▸ Aim of the exercise
Copy each line that includes the string "Glutamine" from the material into your answer.

▸ Supplied entries

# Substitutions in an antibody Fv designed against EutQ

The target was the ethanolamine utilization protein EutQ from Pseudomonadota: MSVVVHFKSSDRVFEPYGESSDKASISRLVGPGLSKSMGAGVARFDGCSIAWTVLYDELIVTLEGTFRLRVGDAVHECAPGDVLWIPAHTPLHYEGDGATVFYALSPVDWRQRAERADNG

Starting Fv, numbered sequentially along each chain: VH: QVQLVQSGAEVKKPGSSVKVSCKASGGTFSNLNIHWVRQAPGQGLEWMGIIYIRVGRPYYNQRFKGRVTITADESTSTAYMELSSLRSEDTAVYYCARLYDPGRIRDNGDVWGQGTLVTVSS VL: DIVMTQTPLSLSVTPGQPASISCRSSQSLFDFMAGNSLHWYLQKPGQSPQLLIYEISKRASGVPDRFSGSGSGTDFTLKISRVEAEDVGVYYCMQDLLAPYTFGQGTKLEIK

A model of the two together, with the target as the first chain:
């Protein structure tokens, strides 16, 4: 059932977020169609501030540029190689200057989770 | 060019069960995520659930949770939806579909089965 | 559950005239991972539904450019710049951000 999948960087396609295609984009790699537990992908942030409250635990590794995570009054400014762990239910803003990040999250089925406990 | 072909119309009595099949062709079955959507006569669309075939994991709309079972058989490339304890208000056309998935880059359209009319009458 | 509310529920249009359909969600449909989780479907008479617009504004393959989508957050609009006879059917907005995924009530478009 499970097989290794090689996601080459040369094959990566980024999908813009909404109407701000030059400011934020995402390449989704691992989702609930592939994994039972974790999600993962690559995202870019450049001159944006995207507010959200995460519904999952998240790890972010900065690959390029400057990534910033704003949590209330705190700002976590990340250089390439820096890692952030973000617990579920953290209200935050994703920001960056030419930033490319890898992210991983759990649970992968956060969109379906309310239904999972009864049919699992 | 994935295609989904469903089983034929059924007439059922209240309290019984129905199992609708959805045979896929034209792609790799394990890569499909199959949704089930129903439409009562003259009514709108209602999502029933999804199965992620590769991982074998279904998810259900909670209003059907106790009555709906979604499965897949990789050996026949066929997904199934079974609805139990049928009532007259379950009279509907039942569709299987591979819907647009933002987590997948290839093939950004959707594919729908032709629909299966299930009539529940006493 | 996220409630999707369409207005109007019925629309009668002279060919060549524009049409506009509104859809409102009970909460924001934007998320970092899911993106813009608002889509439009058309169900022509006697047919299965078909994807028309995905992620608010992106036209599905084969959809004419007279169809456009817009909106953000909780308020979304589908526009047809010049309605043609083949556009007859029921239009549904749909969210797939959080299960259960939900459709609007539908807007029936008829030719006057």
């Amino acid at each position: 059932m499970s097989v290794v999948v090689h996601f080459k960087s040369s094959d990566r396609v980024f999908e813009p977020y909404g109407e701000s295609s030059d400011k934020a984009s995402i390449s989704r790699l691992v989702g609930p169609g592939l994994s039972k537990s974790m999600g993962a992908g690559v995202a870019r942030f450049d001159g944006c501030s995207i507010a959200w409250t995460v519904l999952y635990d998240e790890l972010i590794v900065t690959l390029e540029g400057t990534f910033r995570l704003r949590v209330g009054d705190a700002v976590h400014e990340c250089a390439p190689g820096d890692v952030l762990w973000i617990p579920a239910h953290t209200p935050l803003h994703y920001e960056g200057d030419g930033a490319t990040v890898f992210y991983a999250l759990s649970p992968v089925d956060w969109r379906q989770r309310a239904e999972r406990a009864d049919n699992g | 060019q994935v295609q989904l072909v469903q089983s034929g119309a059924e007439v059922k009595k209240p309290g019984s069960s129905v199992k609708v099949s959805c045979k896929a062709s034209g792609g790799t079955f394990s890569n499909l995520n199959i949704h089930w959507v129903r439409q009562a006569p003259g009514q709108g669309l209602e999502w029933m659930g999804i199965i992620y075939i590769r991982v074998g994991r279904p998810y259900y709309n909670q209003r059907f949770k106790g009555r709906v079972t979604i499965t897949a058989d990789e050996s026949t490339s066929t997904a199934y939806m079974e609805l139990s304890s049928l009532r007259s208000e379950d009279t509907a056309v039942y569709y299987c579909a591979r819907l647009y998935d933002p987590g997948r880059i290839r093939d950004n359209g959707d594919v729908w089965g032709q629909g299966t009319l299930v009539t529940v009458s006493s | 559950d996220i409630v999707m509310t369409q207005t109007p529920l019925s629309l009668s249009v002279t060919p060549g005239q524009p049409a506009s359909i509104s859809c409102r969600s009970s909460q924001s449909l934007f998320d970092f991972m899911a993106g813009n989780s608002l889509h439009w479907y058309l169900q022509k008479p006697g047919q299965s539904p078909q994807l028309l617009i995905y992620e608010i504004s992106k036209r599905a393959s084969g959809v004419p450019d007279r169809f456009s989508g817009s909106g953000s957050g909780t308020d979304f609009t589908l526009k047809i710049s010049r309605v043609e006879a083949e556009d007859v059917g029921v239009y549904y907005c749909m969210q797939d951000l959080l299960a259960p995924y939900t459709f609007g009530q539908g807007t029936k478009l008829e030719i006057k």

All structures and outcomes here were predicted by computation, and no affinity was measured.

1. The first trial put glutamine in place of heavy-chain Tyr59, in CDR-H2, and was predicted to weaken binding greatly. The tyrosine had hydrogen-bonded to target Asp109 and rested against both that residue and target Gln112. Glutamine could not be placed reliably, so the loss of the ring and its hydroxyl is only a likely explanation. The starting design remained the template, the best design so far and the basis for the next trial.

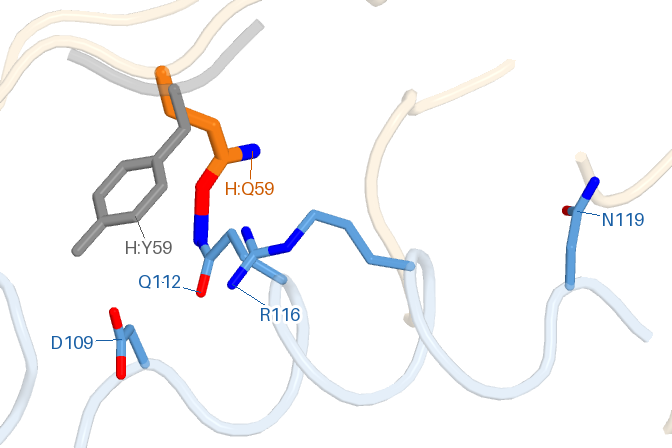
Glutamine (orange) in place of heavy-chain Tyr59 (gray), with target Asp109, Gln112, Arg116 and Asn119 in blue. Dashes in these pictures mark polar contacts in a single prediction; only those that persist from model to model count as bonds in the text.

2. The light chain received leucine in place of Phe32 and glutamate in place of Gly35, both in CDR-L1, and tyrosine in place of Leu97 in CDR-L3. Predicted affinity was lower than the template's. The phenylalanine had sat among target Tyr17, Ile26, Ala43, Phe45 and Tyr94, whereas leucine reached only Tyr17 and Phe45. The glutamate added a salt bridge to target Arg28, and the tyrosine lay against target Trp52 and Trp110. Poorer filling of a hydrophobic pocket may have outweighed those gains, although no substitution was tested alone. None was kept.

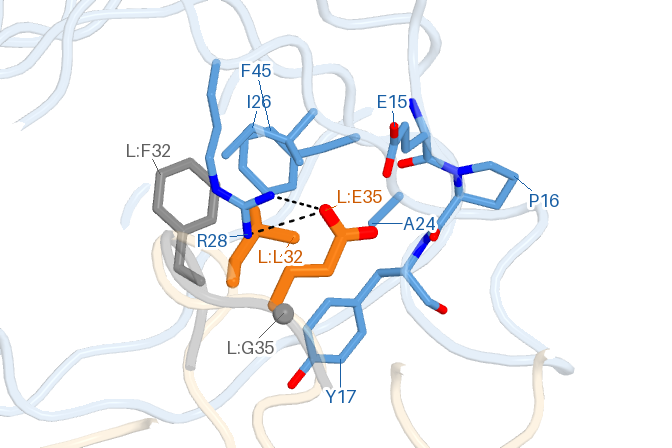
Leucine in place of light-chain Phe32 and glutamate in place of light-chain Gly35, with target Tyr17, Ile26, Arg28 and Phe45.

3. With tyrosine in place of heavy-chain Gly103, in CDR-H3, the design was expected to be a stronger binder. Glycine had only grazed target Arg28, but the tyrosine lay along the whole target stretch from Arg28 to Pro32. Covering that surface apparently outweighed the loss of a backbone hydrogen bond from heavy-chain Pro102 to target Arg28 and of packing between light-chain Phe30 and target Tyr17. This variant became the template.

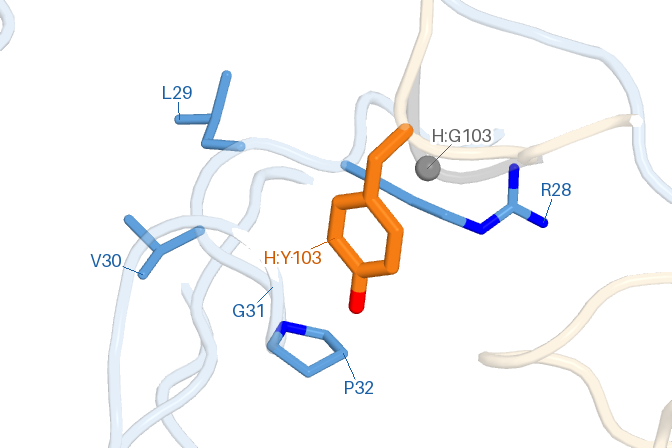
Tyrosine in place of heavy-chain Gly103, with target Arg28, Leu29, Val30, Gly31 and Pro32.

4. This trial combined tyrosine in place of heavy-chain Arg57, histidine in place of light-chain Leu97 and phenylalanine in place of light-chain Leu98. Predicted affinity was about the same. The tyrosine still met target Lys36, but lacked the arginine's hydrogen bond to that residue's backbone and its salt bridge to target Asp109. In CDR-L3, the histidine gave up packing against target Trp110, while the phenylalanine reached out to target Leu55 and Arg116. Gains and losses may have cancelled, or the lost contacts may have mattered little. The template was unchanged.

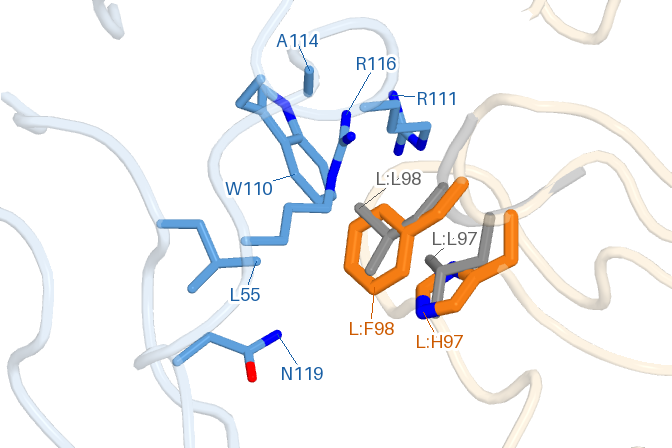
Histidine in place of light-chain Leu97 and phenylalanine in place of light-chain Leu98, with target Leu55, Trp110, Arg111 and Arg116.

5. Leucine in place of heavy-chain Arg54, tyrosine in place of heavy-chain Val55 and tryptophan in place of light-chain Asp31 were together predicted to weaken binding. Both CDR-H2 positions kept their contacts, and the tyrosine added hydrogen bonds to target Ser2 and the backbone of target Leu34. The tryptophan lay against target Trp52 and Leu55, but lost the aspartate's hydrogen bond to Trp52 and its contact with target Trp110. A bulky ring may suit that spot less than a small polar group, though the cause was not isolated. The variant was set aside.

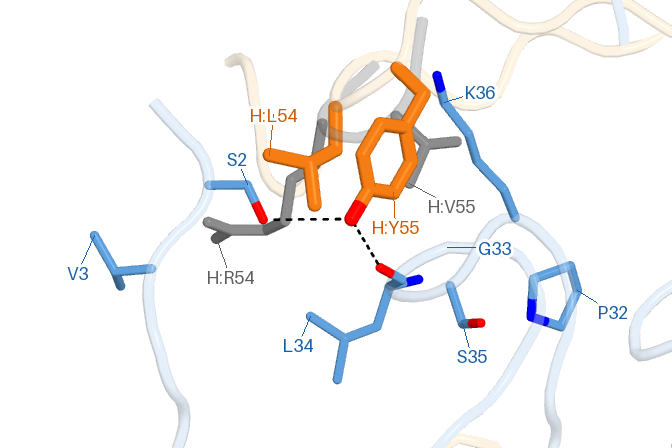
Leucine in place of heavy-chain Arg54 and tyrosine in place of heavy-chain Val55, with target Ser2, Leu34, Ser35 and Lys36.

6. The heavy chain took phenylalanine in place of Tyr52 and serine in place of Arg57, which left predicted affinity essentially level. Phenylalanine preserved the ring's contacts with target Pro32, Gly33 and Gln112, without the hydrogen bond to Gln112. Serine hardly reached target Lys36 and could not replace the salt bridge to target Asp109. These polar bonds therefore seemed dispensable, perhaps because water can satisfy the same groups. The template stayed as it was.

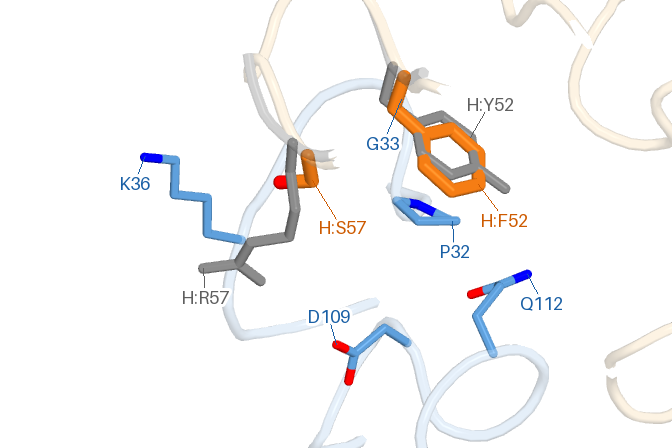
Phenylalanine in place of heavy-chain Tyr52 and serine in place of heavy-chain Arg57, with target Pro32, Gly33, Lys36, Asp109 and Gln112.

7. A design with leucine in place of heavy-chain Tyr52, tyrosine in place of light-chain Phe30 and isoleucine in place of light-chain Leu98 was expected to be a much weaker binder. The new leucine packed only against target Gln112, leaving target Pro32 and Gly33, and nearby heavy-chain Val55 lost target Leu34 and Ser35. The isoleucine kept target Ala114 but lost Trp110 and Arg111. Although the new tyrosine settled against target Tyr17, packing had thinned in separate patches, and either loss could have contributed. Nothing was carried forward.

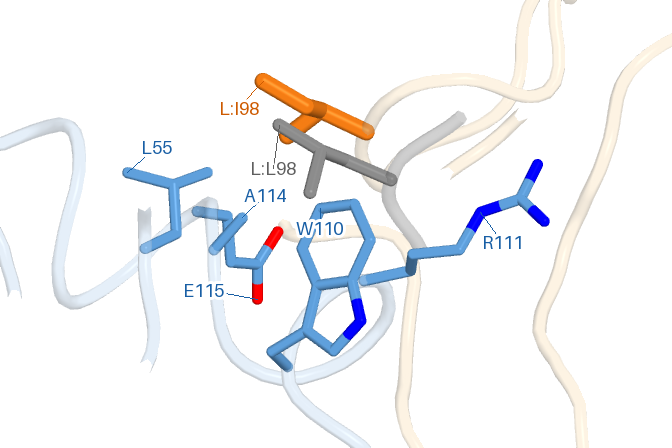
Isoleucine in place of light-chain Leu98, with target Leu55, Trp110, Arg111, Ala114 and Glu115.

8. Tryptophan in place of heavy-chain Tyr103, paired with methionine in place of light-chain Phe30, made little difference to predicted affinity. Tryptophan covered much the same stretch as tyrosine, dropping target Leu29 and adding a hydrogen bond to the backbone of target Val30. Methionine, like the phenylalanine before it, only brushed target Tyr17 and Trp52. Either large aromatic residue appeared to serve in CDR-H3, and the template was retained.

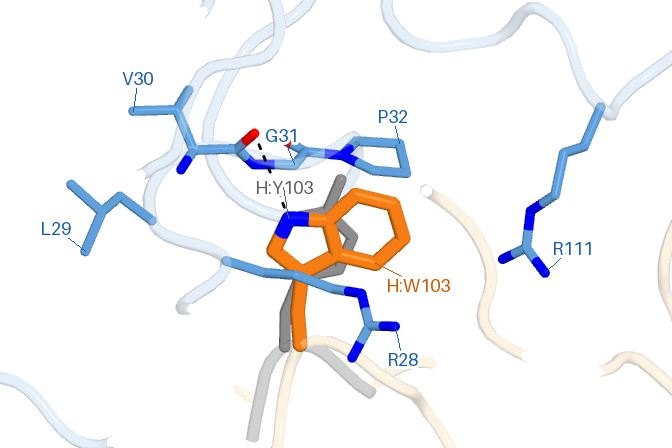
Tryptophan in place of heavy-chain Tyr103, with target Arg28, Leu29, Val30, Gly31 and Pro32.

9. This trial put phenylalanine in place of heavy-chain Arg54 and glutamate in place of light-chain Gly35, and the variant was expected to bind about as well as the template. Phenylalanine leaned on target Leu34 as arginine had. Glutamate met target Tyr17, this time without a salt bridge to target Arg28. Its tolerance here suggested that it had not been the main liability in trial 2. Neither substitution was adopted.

▸ Result of the task
1. The first trial put glutamine in place of heavy-chain Tyr59, in CDR-H2, and was predicted to weaken binding greatly. The tyrosine had hydrogen-bonded to target Asp109 and rested against both that residue and target Gln112. Glutamine could not be placed reliably, so the loss of the ring and its hydroxyl is only a likely explanation. The starting design remained the template, the best design so far and the basis for the next trial.
Glutamine (orange) in place of heavy-chain Tyr59 (gray), with target Asp109, Gln112, Arg116 and Asn119 in blue. Dashes in these pictures mark polar contacts in a single prediction; only those that persist from model to model count as bonds in the text.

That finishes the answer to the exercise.